The al Houthis remain in control of the capital Sana’a as anti-Houthi sentiments throughout the country grow. Al Qaeda in the Arabian Peninsula continues its attacks on al Houthi and military targets.
Efforts to reach a political solution to fill Yemen’s premiership and presidency are ongoing. Saudi Arabia reportedly began talks with al Houthis under Omani mediation. The UN Special Envoy to Yemen Jamal Benomar is involved in ongoing negotiations with al Houthis and various political actors in the capital Sana’a. No political agreement to fill the presidency or premiership has yet been reached.
Al Houthi militias are trying to retain control of the capital in the wake of growing anti-Houthi protests. Al Houthi militias, also known as popular committees, seized the Ministry of Electricity in Sana’a on January 25 and besieged the home of Yemen’s Defense Minister Maj. Gen. Mahmoud al Subaihi. There are also reports that armed men attacked and detained anti-al Houthi student protesters in the 2011 protest sites such as Change Square and Sana’a University. In al Bayda, south of Sana’a, al Houthis continue to battle al Qaeda in the Arabian Peninsula (AQAP) and affiliated tribes. Al Houthi militants blew up the house of a local tribal leader in Qayfa, al Bayda on January 26 in response to recent attacks on al Houthis in the area.

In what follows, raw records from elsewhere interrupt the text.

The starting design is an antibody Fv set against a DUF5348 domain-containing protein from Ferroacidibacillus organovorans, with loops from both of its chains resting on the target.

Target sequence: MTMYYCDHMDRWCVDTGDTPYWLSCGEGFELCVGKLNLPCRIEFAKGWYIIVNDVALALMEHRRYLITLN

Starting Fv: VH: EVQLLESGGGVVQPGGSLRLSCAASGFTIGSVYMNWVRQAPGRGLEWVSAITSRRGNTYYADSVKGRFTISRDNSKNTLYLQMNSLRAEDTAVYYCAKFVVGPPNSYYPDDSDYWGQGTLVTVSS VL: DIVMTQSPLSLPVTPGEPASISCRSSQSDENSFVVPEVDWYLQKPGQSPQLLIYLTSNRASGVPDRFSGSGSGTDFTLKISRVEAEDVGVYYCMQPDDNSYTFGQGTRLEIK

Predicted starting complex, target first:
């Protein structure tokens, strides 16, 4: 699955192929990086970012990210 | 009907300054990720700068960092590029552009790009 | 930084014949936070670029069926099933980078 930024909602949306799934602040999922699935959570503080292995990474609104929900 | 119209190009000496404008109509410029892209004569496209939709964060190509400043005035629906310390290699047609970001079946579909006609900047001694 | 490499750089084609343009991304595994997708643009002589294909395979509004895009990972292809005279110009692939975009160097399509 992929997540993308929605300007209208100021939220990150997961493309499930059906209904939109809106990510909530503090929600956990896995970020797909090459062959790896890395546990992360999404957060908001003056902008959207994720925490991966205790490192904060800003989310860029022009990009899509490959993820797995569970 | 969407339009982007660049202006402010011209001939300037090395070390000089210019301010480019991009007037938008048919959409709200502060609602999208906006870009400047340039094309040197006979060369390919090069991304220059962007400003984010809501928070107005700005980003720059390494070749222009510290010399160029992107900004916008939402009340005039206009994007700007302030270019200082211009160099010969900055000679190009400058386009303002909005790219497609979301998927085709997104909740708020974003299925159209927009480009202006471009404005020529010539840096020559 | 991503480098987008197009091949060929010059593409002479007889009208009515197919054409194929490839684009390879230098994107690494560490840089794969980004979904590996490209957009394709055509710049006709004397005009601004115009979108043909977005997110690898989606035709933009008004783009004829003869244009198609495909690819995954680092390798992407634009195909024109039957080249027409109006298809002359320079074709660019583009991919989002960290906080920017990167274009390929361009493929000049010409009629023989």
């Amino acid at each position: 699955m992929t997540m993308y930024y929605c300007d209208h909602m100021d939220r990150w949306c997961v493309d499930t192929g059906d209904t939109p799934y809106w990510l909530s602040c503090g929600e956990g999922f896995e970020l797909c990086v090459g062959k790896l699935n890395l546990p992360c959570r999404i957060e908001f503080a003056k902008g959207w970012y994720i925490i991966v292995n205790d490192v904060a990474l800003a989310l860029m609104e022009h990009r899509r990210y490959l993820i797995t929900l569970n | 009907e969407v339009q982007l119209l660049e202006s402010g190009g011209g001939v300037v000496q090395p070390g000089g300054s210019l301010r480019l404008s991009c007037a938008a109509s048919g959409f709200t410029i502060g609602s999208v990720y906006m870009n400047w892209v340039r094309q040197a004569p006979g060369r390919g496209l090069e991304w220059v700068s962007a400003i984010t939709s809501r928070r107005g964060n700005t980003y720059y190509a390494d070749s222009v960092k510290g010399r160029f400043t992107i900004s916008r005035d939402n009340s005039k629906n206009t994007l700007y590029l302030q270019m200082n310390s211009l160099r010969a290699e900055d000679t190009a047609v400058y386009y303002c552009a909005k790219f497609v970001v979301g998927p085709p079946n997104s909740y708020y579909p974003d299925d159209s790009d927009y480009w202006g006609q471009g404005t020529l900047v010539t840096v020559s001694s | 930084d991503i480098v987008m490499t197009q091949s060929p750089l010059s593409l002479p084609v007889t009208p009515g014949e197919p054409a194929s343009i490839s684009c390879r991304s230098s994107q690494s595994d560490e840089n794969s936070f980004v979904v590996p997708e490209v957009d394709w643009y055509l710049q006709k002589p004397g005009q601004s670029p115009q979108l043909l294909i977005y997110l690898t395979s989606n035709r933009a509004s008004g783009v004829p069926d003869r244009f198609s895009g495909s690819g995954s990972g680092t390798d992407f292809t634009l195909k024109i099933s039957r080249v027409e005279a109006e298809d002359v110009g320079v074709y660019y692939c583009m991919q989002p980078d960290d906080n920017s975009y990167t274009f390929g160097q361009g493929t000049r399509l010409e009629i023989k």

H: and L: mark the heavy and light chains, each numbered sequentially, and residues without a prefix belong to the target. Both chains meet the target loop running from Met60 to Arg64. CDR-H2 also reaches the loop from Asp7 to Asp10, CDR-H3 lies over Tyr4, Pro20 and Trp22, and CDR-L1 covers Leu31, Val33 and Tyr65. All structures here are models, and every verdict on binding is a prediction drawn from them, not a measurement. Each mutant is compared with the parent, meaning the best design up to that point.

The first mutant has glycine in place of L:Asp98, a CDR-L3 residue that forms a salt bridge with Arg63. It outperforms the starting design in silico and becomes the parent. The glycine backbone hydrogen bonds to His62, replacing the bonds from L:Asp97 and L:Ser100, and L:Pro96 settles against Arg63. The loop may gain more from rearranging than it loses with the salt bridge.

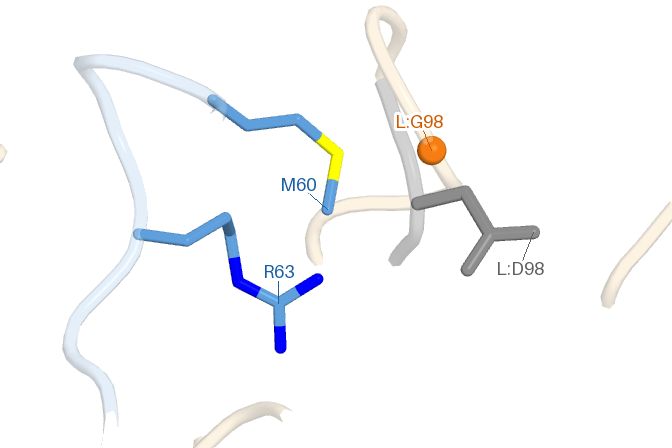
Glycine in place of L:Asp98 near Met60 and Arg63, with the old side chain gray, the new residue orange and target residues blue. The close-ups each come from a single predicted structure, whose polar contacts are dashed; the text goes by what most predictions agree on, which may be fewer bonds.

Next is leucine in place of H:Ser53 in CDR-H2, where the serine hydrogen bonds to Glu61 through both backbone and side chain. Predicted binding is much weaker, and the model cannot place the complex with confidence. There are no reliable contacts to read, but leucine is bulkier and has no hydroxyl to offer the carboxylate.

Yemen’s security situation in and outside the capital continues to deteriorate. AQAP’s insurgent force Ansar al Sharia attacked a military checkpoint in Mahfad, Abyan, killing one soldier on January 26. Suspected Ansar al Sharia militants detonated a vehicle-borne improvised explosive device (VBIED) in Sana’a on January 25, killing three al Houthi militants. Additionally, a roadside improvised explosive device (IED) killed three citizens in al Mukalla, the capital city of Hadramawt.
The U.S. continues its targeted airstrike program. The U.S. conducted a targeted airstrike in Harib, Shabwah on January 26, killing three AQAP militants. The strike reportedly targeted a relative of Sheikh Abdul Majid al Zindani, listed by the U.S. in 2004 as a Specially Designated Global Terrorist. The U.S. also closed its embassy in Sana’a to the public due to security concerns, although the embassy remains operational. President Barack Obama met with Saudi Arabia’s new king on January 27 to discuss Yemen’s deteriorating situation.
The U.S. seems to be able to continue targeted airstrikes, but al Houthi control of Yemen’s intelligence organizations will negatively affect U.S. intelligence gathering and counter-terrorism capabilities. AQAP attacks will continue to increase as the group takes advantage of the security vacuum to expand in Yemen’s eastern and southern governorates.